Like so many cop movies of its era, “The Seven-Ups” makes great hay from its grainy NYC locations, evident from moment one as Buddy Manucci (Roy Scheider) paces back and forth on a New York City sidewalk, always looking over his shoulder, as if waiting for someone or something. That sensation is furthered in how the camera switches between shots from street level and from up on high, like he’s being watched, and if you did not know going in that Buddy was a cop, loosely based on Scheider’s “French Connection” character, you’d be liable to confuse him for someone up to no good. That’s part of his undercover act, however, and it is soon revealed that he and his Seven-Ups plainclothes squad is busting a counterfeit ring, a sequence that director Philip D’Antoni plays less for suspense than roughhousing comedy, leaving you to think The Seven-Ups would smash the Crown Jewels to get the bad guy. You are hard pressed to tell the busted and those doing the busted apart, “The Seven-Ups” in capsule, where they are not so much in too deep, which suggests a breakdown in grasping right/wrong, as right-side up with a casually brazen disregard for institutional norms.

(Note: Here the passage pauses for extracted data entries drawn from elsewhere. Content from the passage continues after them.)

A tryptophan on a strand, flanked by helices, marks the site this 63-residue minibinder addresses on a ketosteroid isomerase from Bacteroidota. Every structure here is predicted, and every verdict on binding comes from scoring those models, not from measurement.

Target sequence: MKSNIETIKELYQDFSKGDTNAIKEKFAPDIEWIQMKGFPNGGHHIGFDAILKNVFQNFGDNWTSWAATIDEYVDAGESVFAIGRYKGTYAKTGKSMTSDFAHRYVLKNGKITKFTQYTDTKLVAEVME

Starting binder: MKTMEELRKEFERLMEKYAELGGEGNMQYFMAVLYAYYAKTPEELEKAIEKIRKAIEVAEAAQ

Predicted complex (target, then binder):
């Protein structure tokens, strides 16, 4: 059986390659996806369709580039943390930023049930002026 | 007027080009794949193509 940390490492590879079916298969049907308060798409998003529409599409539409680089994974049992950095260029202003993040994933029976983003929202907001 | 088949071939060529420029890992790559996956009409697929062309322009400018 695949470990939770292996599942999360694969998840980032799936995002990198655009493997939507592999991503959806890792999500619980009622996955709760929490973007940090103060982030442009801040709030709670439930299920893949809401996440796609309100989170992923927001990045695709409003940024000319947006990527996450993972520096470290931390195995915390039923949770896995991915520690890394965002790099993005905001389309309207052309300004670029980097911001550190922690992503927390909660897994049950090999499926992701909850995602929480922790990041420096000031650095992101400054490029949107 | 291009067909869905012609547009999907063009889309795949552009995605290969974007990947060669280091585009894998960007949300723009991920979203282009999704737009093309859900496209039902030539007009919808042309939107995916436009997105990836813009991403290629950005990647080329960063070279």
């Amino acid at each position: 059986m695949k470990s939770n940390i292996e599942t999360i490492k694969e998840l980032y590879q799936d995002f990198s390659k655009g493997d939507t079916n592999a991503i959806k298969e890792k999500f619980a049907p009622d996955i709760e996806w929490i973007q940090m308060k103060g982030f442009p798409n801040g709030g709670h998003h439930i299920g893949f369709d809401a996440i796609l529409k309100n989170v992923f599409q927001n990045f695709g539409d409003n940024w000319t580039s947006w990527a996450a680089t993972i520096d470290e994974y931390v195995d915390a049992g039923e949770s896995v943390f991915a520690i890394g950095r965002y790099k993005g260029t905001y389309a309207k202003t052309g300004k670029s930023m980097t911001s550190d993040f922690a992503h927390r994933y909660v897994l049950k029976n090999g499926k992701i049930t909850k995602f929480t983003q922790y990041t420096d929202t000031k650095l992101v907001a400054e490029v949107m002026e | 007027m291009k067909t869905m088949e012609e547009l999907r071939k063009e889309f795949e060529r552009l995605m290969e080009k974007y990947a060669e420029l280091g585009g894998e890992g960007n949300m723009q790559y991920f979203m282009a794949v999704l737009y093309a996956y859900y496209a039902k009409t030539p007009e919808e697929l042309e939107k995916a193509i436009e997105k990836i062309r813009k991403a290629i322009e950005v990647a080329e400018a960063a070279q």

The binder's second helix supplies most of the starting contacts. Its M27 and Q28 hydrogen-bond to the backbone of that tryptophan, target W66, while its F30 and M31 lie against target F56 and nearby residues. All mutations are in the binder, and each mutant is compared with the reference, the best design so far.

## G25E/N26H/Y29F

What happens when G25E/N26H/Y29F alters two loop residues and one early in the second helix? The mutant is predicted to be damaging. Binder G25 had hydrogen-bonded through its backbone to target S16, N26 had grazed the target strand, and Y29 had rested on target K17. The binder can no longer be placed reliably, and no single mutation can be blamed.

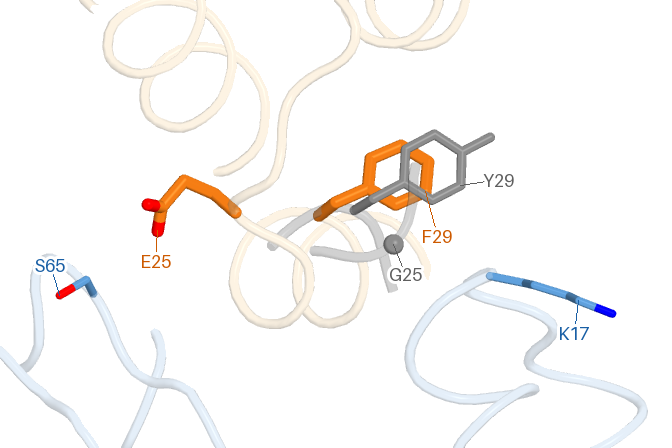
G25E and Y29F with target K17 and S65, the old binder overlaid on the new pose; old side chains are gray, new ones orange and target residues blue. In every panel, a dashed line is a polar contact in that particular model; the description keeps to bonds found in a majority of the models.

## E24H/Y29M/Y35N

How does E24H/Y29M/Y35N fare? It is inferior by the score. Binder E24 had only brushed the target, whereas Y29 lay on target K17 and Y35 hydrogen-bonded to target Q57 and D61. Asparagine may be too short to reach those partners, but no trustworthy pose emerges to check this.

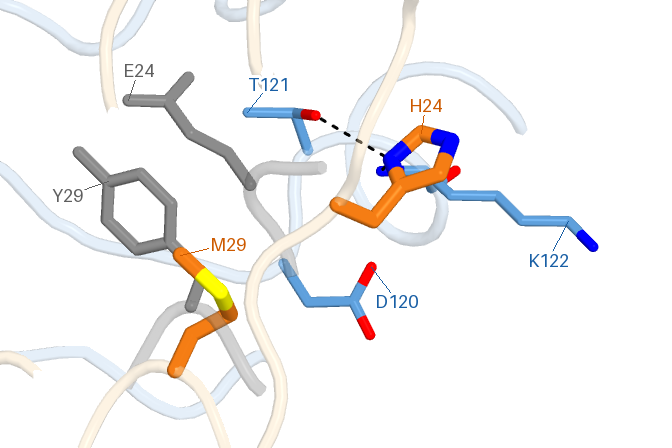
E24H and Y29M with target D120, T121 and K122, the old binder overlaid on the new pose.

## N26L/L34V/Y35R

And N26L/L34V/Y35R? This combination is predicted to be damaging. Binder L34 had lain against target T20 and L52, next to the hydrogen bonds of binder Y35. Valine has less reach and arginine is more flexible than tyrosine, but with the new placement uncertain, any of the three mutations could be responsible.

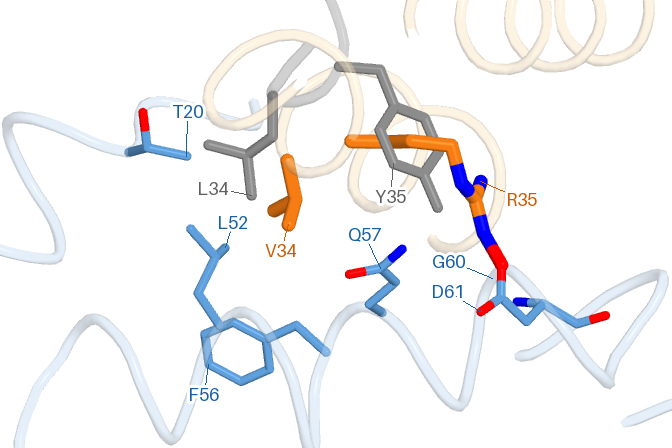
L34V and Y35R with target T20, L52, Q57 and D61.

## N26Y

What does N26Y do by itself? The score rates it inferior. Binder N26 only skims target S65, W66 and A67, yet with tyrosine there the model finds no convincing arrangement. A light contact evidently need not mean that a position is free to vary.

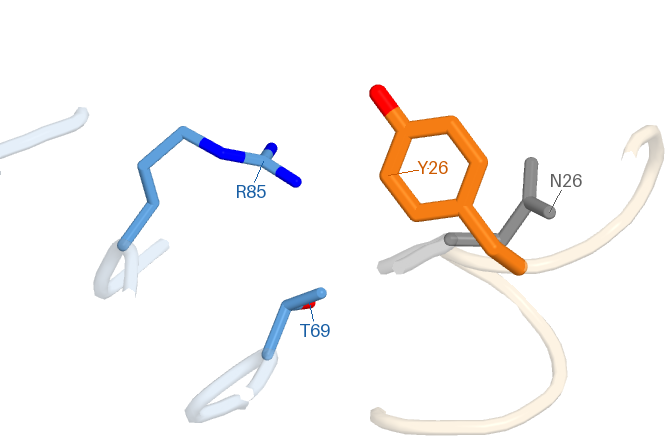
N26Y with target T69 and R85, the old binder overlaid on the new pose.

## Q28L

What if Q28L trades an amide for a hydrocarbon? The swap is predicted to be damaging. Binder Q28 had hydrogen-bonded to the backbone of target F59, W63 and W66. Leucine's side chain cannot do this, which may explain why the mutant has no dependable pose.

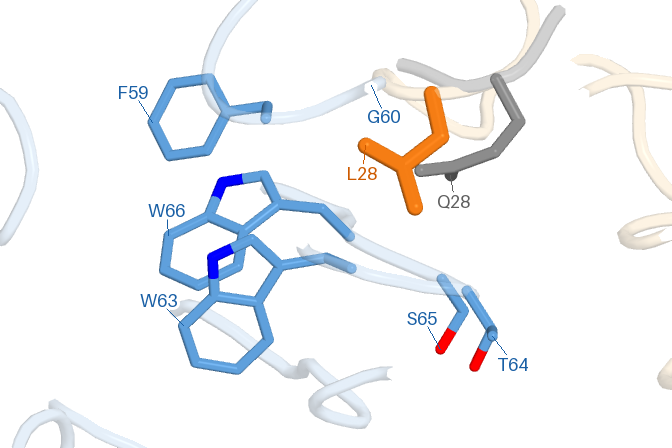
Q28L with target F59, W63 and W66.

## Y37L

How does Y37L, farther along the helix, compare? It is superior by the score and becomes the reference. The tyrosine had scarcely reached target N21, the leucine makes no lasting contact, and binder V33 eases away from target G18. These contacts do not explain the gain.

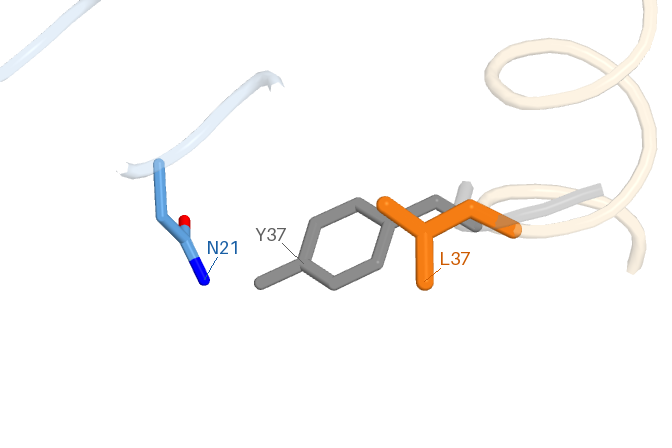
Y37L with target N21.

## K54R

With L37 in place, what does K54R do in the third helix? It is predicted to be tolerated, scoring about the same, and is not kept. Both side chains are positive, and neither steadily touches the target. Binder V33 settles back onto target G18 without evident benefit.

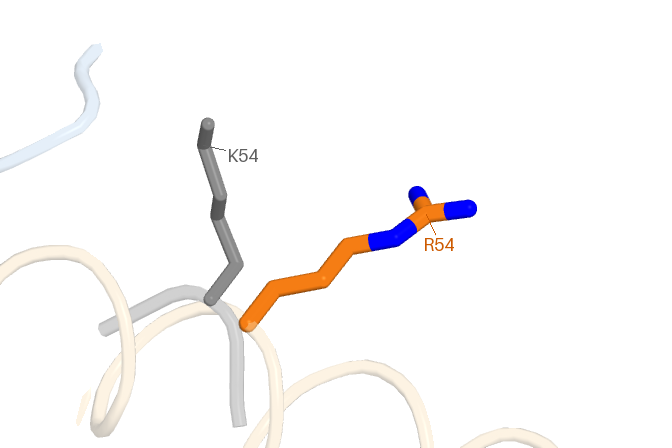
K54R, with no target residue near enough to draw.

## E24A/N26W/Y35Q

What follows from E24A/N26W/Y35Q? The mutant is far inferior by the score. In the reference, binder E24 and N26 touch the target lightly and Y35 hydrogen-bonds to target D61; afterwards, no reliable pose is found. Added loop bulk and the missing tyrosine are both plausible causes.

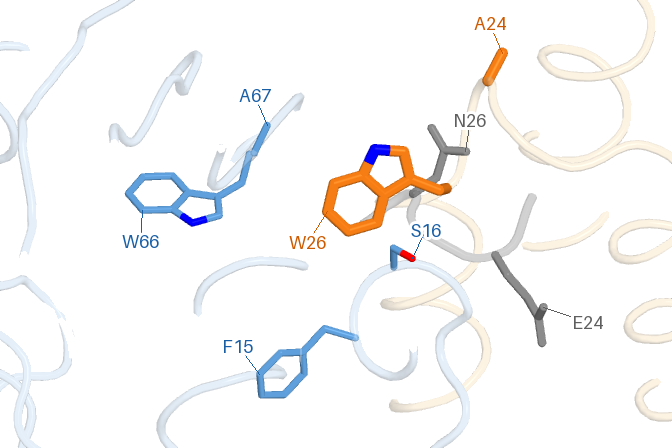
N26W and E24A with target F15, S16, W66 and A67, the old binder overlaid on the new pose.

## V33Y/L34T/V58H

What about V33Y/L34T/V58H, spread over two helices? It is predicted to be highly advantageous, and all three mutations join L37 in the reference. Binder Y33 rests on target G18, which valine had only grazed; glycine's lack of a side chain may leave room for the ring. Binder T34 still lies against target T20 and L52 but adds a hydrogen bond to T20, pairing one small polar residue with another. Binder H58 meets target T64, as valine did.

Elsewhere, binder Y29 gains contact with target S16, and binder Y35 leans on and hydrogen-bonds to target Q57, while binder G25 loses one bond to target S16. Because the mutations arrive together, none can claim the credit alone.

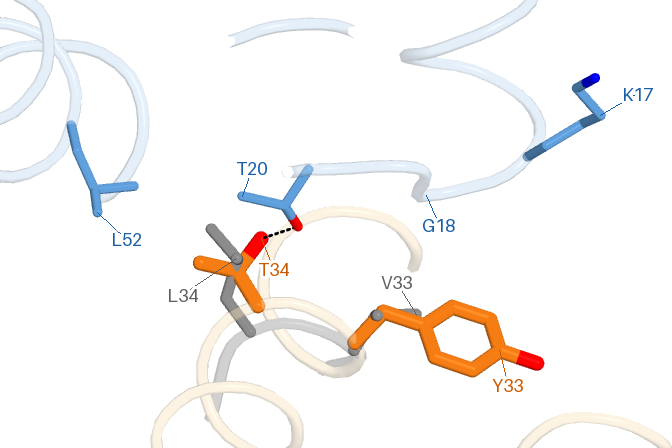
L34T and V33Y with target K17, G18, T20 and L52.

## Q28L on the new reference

This thin line between cops and robbers and is given added weight through the movie’s central relationship between Buddy and his informant, Vito Lucio (Tony Lo Bianco). Buddy might be using Vito for information, but he strikes a friendly tone, not from circumstances but from truth, Scheider’s very air cultivating the sensation they go back a ways. This proves the movie’s only relationship of consequence, much more so than Buddy and his Seven Ups, with the cop counseling that he’ll do whatever he can for Vito’s sick wife. And this makes it all the more troubling when it turns Vito is running a kidnapping scheme of mob men behind Buddy’s back, feigning incredulity when Buddy asks about it, all of which comes home to roost when one of Buddy’s Seven Ups winds up dead and his bosses try yanking him off the case.
That’s standard cop movie stuff that eventually explodes into an iconic car chase scene easily rivaling its contemporaries like “French Connection” and “Bullitt.” Forgoing geographic logic, Buddy’s pursuing his partner’s two killers through the crowded streets of New York and then eventually onto a highway just outside the city manages to both leave you horror-struck by the disregard for civilian life, with not just the baddies but Buddy accelerating right through a gaggle of kids, and make you empathize with Buddy’s antagonists by virtue of constant close-ups of the villain in the passenger’s seat whose faces of nigh comical terror are so raw that you’re just going with your gut. And though you inherently know Buddy can’t perish at the end, when the end does come, involving a fork in the road and a tractor trailer, the crescendo is so explosive that your inherent sense of film cliché is nevertheless drowned out amid the terrifying shriek of metal.
The sequence puts Buddy firmly on the same unethical ground as “The French Connection’s” Popeye Doyle though overall “The Seven-Ups” proves less interested in stressing these dubious motivations. That’s partially a difference in the actors. If Hackman excelled at simmering rage and resentment, Scheider exudes more cool control. In an early scene where he overhears his commanding officer being reamed out for “The Seven-Ups’” methods, Scheider has Buddy lean against the wall while listening, patiently waiting for the reaming to end. There is little challenge to his worldview, which is why the conclusion amounts to little more than revenge rather than toppling the bad guys, with Buddy eventually turning his back on Vito, a sequence which, in its own way, is not as abrupt as the conclusion to the car chase though no less emotionally intense, as cold as that wind must be blowing in off the Harlem River.